In this study, most of the viruses detected were nearly identical, few were specific to particular protists, and many infect only bacteria: bacteriophages and gokushoviruses. Also detected was a new and somewhat mysterious group called CRESS DNA viruses, whose hosts are diverse. These too had nearly identical sequences.

To assume near-identical viruses were infecting all the cells studied in this report would imply that some viruses are capable of infecting organisms from different phyla, the taxonomic rank just below kingdom, the authors say. No known virus can do this.

What are some other alternatives? It’s possible the viruses inserted themselves into the protists’ genomes, a feat that the chickenpox virus is famous for (it can reemerge years after the initial infection as shingles). Many other viruses can end up as permanent residents of their host’s genome, which from the viral perspective is ideal as it confers immortality without the continual bother of trying to find a new host. But the near-identical sequences detected once again argue against this, because random mutations in viruses isolated within particular genomes should result in a variety of sequences.

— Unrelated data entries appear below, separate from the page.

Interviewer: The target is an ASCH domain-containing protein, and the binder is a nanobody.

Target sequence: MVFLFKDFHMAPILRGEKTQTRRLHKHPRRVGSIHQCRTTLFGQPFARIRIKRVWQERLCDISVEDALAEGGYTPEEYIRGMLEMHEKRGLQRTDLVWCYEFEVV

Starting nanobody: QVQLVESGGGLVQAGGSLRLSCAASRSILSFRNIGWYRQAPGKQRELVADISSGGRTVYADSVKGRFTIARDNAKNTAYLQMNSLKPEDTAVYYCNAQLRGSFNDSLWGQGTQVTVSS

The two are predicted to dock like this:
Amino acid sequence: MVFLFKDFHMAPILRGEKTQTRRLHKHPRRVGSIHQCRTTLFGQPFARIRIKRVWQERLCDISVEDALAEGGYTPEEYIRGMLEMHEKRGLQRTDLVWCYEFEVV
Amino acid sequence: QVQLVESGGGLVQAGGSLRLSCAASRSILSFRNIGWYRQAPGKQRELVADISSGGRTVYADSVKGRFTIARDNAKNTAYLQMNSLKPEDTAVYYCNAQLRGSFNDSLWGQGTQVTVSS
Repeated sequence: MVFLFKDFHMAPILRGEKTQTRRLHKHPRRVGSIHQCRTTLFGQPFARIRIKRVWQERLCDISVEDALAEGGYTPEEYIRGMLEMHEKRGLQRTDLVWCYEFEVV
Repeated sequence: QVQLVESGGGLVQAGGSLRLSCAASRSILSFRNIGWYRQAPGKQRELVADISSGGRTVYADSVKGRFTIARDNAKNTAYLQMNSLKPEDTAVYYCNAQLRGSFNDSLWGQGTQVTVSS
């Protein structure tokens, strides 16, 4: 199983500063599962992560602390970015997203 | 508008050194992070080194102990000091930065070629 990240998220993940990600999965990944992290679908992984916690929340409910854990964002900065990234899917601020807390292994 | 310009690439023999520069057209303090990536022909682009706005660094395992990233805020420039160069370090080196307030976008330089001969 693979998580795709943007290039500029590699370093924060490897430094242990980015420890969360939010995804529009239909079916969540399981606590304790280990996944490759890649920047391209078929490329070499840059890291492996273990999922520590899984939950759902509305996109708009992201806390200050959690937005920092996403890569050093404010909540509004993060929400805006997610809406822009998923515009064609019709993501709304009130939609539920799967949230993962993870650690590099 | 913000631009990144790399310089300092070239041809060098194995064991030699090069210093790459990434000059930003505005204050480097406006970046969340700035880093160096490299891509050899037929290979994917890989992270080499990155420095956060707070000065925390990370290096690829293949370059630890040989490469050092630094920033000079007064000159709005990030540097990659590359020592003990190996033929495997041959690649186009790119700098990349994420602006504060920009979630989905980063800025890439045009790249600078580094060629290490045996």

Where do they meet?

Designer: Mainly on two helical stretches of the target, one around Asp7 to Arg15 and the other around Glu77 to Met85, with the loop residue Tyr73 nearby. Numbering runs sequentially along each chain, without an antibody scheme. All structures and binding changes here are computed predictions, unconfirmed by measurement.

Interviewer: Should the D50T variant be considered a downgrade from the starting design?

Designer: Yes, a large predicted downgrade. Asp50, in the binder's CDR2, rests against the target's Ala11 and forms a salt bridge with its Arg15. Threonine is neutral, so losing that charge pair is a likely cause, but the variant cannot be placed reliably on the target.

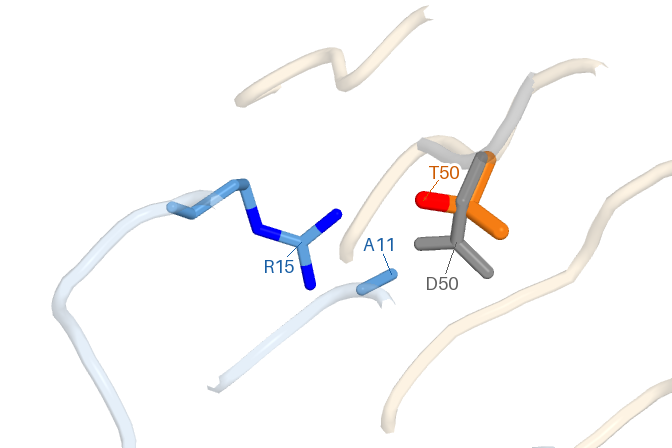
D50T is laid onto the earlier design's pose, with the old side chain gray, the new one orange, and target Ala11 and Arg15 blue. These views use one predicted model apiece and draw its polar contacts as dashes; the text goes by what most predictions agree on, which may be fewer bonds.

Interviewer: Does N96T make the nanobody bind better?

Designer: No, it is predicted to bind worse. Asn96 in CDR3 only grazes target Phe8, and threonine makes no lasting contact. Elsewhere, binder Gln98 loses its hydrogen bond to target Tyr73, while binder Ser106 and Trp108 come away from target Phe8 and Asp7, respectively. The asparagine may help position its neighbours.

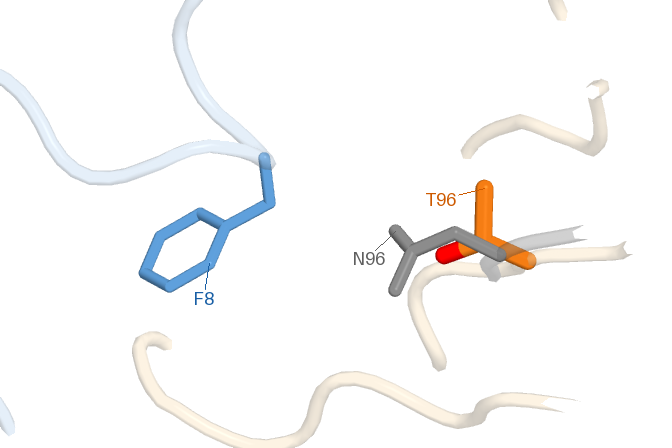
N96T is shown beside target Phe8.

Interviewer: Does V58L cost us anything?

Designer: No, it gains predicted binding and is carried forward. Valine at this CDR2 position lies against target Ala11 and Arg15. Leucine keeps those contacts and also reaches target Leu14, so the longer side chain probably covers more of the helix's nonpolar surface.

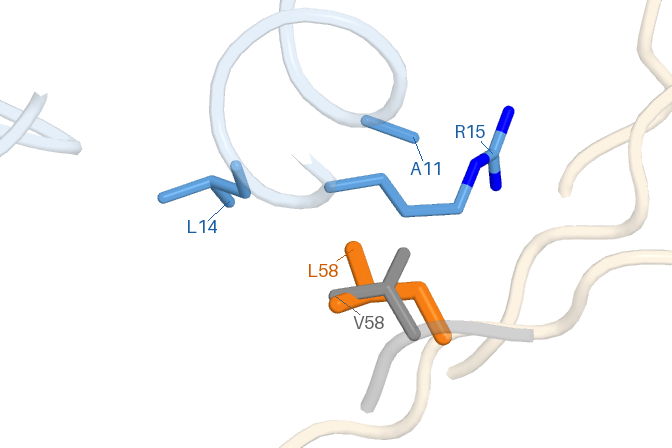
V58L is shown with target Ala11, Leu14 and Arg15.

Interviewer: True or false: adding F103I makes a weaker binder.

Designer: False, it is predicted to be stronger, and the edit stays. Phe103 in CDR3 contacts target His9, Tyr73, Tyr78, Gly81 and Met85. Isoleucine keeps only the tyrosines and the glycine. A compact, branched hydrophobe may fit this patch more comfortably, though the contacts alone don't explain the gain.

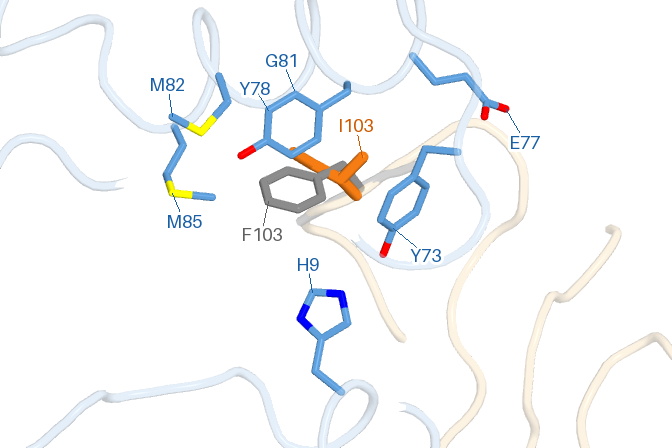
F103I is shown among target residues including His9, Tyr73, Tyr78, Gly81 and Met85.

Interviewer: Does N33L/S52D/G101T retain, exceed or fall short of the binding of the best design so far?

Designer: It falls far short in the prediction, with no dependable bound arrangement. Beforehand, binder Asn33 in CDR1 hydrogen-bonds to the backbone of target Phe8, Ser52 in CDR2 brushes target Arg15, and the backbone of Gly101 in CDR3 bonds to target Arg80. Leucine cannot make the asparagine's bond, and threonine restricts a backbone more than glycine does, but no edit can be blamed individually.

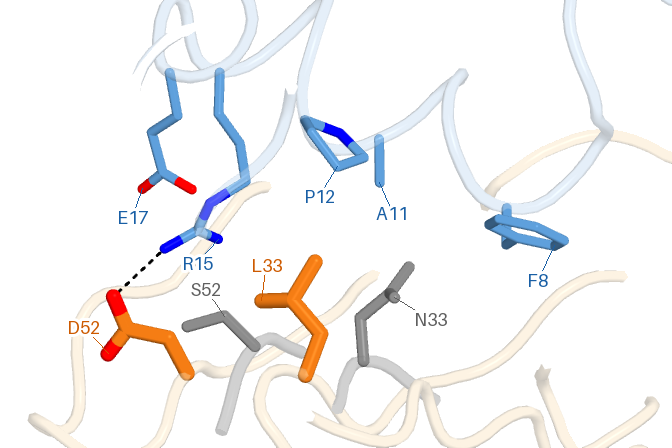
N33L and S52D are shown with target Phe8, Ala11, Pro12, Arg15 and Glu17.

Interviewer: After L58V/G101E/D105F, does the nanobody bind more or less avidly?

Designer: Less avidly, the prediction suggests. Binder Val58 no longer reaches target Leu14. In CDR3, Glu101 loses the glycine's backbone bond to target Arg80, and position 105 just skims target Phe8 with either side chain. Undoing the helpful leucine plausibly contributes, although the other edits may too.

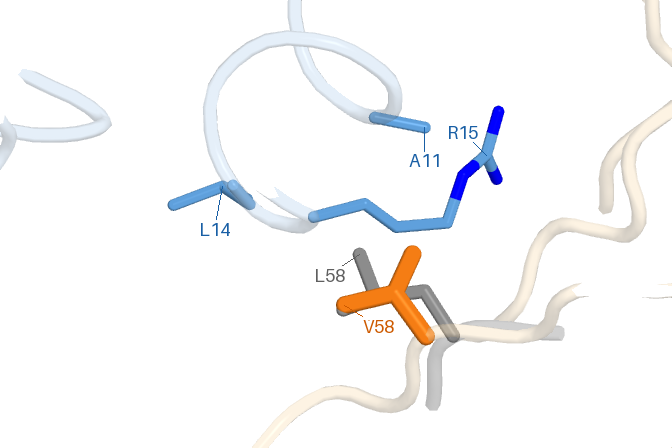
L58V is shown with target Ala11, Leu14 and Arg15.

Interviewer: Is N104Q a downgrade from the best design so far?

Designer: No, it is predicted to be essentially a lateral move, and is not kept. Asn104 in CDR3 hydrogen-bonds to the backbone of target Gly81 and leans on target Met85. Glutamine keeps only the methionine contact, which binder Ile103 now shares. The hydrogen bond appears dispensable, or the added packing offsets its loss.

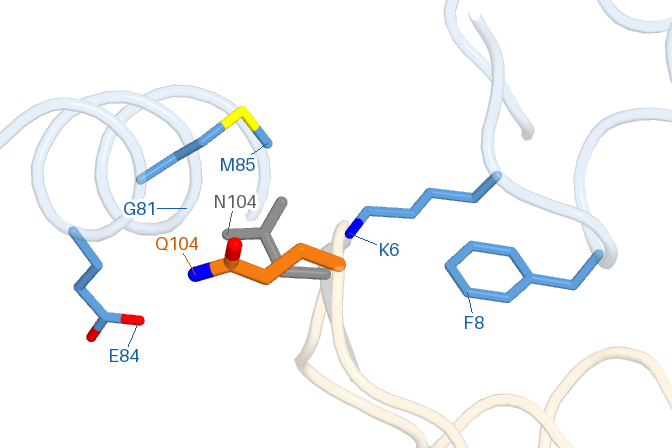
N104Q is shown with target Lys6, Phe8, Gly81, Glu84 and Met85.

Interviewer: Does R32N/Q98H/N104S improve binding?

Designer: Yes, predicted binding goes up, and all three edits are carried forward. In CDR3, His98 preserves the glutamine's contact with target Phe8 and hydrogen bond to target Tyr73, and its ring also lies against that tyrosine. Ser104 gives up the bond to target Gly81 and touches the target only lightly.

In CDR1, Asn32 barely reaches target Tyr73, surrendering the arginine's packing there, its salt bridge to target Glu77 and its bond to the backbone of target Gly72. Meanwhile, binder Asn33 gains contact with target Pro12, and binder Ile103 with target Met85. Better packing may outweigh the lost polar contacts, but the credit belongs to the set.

Perhaps the viruses ended up in the protists because they were eating bacteria that happened to be infected by viruses. But many of the protists contained viral genes without any bacterial genes. It’s also possible the viruses were randomly assorted into the sample wells along with the protists. But the fact that some protist lineages were found with many more viruses than others seems to argue against that.

Perhaps there’s something about the surfaces of Picozoans and Choanozoans that makes them especially sticky to viruses. But the way these protists eat makes viral ingestion more likely, the authors argue. They are suspension feeders: they eat whatever they can swallow that is unlucky enough to bump into them. Since previous studies have shown choanozoans and picozoans are certainly capable of consuming viruses, their universal presence and abundance suggests that is exactly what the protists are doing.

Choanozoans and Picozoans may not be unique in their eating habits, either. Several other protist groups in this study also contained more viral sequences than would be expected by chance, but because these other protists feed in many ways, the authors refrained from making inferences about the viruses’ presence.

In retrospect, it’s not entirely surprising that massively abundant, defenseless, drifting bonbons of protein and nucleic acid would be scarfed up by something. A paper also published this year in Scientific Reports even showed that marine sponges were extremely efficient at removing viruses from seawater and concluded it was possible they too are eating viruses.

Protists … sponges … how many more creatures out there have food pyramids that include viruses? Why didn’t we know this? And how can we get in on the action?

The idea of viruses as food for anything is a bit mind-warping, but it’s also a rich source of schadenfreude at a moment where humans could really, really use some.  While we are at the undisputed mercy of one virus, it’s satisfying to think about legions of others meeting their ends in the gullet of a living, breathing cell.